O lamaçal que enterrou álbuns de família e cartas de amor também deixou para trás os dois conjuntos de uniforme do União São Bento. Sem ter nem os uniformes, a memória tornou-se o território revisitado, onde os moradores encontram elementos para que os modos como viviam e se divertiam não sejam jamais esquecidos.

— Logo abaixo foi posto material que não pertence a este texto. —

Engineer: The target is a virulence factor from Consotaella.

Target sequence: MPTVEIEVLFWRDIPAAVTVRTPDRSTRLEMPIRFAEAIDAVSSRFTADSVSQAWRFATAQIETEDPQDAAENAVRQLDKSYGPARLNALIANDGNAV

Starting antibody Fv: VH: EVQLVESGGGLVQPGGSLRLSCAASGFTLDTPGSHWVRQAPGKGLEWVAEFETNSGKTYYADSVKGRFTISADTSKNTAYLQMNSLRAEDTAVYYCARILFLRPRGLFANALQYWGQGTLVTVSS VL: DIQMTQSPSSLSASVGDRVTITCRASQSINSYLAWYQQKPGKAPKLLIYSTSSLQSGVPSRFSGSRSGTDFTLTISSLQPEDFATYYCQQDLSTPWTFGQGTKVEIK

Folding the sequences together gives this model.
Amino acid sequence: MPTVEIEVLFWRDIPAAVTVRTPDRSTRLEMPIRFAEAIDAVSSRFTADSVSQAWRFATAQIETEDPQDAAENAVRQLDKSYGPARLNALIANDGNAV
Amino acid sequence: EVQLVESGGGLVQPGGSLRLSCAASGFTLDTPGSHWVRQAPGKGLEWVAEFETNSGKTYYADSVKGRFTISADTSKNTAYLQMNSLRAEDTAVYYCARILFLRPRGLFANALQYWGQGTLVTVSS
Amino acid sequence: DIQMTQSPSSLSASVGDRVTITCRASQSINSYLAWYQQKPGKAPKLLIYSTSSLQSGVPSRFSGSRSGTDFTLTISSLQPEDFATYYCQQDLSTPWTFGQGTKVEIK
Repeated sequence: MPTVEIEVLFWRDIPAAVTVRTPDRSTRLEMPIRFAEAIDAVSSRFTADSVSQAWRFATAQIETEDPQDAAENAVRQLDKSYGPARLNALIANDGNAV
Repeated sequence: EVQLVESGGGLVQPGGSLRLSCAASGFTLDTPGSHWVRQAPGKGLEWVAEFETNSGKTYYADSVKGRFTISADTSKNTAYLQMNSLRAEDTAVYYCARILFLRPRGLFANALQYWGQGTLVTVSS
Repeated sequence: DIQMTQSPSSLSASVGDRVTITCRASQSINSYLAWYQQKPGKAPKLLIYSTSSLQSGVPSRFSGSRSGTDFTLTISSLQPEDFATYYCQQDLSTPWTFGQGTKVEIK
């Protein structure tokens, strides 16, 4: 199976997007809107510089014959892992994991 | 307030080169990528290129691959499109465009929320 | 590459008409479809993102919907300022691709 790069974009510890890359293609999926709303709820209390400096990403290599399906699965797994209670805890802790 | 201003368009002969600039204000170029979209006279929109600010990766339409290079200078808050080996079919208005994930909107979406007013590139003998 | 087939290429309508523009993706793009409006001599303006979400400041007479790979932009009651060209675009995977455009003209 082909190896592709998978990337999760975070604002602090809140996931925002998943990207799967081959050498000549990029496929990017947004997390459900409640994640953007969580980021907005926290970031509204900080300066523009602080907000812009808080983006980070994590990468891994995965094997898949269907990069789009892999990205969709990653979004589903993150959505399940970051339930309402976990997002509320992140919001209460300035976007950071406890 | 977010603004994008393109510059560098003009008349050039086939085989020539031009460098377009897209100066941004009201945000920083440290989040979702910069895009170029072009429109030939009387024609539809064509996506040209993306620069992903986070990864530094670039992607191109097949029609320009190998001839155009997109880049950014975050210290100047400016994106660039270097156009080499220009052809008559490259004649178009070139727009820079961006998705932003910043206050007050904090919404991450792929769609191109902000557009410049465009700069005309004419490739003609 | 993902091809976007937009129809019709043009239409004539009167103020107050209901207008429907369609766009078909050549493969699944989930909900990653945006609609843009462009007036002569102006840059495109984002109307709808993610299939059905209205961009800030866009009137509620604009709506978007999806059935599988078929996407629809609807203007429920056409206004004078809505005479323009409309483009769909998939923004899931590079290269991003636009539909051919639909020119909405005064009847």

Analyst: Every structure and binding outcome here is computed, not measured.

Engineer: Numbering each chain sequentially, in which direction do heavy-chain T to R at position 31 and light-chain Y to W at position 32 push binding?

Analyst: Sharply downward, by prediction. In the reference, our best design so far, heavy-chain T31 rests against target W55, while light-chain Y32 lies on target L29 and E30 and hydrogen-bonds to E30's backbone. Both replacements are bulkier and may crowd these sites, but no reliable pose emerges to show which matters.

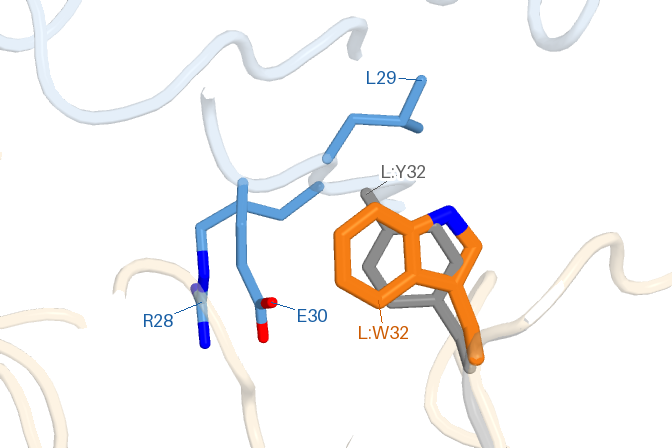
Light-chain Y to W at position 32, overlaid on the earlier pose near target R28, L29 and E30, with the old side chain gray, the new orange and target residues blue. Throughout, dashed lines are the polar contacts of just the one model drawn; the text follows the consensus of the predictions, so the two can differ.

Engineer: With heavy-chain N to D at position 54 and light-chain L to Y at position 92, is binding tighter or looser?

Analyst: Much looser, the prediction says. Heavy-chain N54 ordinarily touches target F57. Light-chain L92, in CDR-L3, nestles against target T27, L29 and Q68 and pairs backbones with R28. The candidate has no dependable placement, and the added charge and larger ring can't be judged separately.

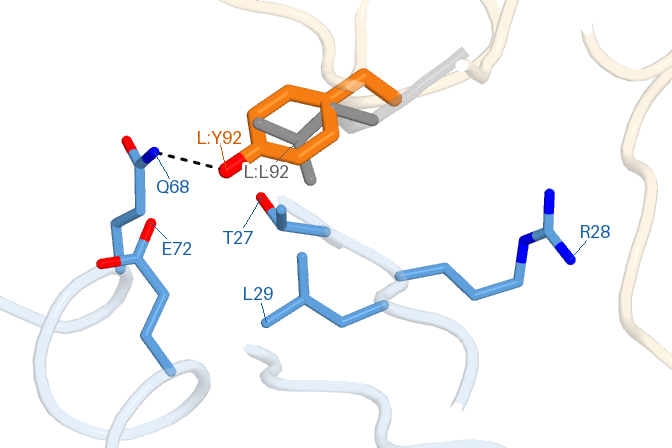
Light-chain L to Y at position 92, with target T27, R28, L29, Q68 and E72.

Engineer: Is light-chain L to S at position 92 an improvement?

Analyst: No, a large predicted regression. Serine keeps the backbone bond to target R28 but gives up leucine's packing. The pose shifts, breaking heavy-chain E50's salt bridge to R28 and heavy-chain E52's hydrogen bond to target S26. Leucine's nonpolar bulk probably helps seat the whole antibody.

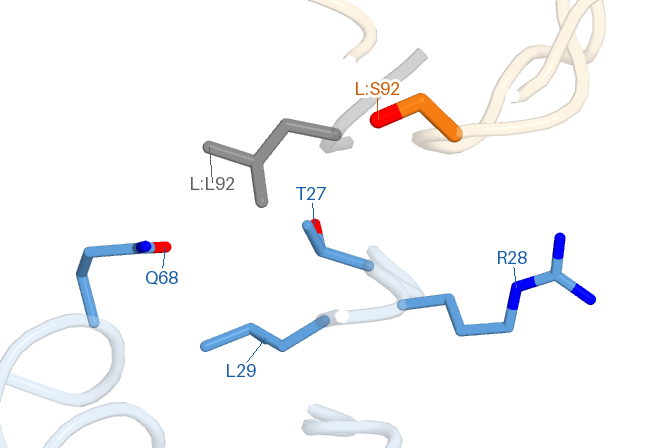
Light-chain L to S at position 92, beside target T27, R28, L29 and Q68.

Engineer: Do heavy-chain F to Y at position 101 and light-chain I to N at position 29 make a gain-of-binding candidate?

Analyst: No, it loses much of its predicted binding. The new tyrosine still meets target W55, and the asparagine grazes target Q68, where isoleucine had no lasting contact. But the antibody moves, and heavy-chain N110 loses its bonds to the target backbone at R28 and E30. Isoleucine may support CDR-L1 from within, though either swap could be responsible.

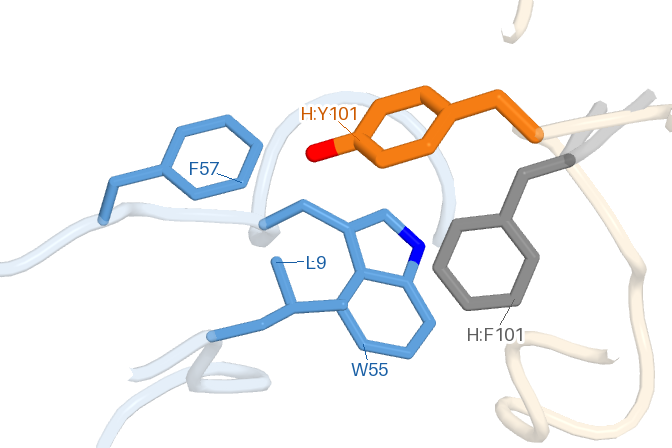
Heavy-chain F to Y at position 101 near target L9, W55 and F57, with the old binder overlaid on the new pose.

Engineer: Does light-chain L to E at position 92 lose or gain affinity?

Bento disputou três partidas na competição, que reuniu oito equipes de futebol de várzea marianense no campo conhecido como Prainha. A primeira partida foi vencida nos pênaltis, com a defesa do taxista Alisson Geraldo da Silva, de 28 anos, conhecido como Buiu – o goleiro do time. A segunda também foi decidida nas penalidades máximas contra o time da casa, o Parma, cujo jogador não teve sorte e acertou a trave na última das cinco cobranças. A decisão com a equipe União Passagem, do Bairro Passagem de Mariana, foi com o placar de 2 a 1. O time de Passagem começou ganhando, mas, em menos de um minuto, o time de Bento conseguiu empatar. O gol da virada foi feita por José Paixão do Carmo, de 40, o Dedeco. “Com tanto sentimento triste, o futebol é uma forma de nos alegrar”, disse.

EM MEIO ÀS INCERTEZAS Ao focar nas jogadas, o auxiliar de topografia Marcelo José Felício queria tirar o pensamento das incertezas em relação à mãe, Maria das Graças Celestino da Silva, de 64, que está desaparecida desde que o tsunami de rejeitos passou por Bento. “Vim distrair a mente. Passo o dia inteiro pensando. Acordo meia-noite. A perda material não é nada quando a gente perde alguém da família.” Por tudo que passaram, a partida foi entendida pelos jogadores e por quem estava assistindo como recomeço. “É uma alegria para nós. É um recomeço para Bento. Não começamos do nada. Partimos de uma vitória”, avaliou ao final da partida Onézio Izabel de Souza, de 50, que é o técnico da equipe.
Onézio lembra quantas vezes tentou ser jogador nos campos de Bento, mas como esse não era seu maior talento, se dedicou ao esporte de outra forma. Amante de futebol, ele viu a lama encobrir uma de suas paixões: as 76 camisas da coleção do time do coração – o Clube Atlético Mineiro. Desde o dia da tragédia, ele tem sido presenteado com camisas do time alvinegro, uma delas recebeu das mãos do lateral Marcos Rocha.
Não houve por parte das outras equipes qualquer concessão ao time de Bento, mas mesmo não gostando de terem sido derrotados, os adversários entenderam que a vitória de quem perdeu quase tudo era muito maior. “Torci para o Parma, mas foi bom Bento ter vencido”, afirmou João Paulo, o Tico-tico, um dos organizadores do torneio. A mesma opinião foi compartilhada por Pedro Souza, de 30, que defendeu a equipe vice-campeã. “Foi bom eles terem vencido, devido a tudo que estão passando.” Muita gente que foi assistir vibrou com as vitórias de Bento. É o caso da moradora de Santa Rita Gisele de Fátima, de 23, que pela cerca de alambrado incentivava o time. “Vai, Bento!”, “Cuidado com a marcação”, “Tira essa bola daí”, gritava a moça. Ao final da partida, os jogadores correram ao centro, abraçaram-se, rezaram um Pai Nosso e uma Ave Maria. Ao receber o troféu, muitos deles se emocionaram.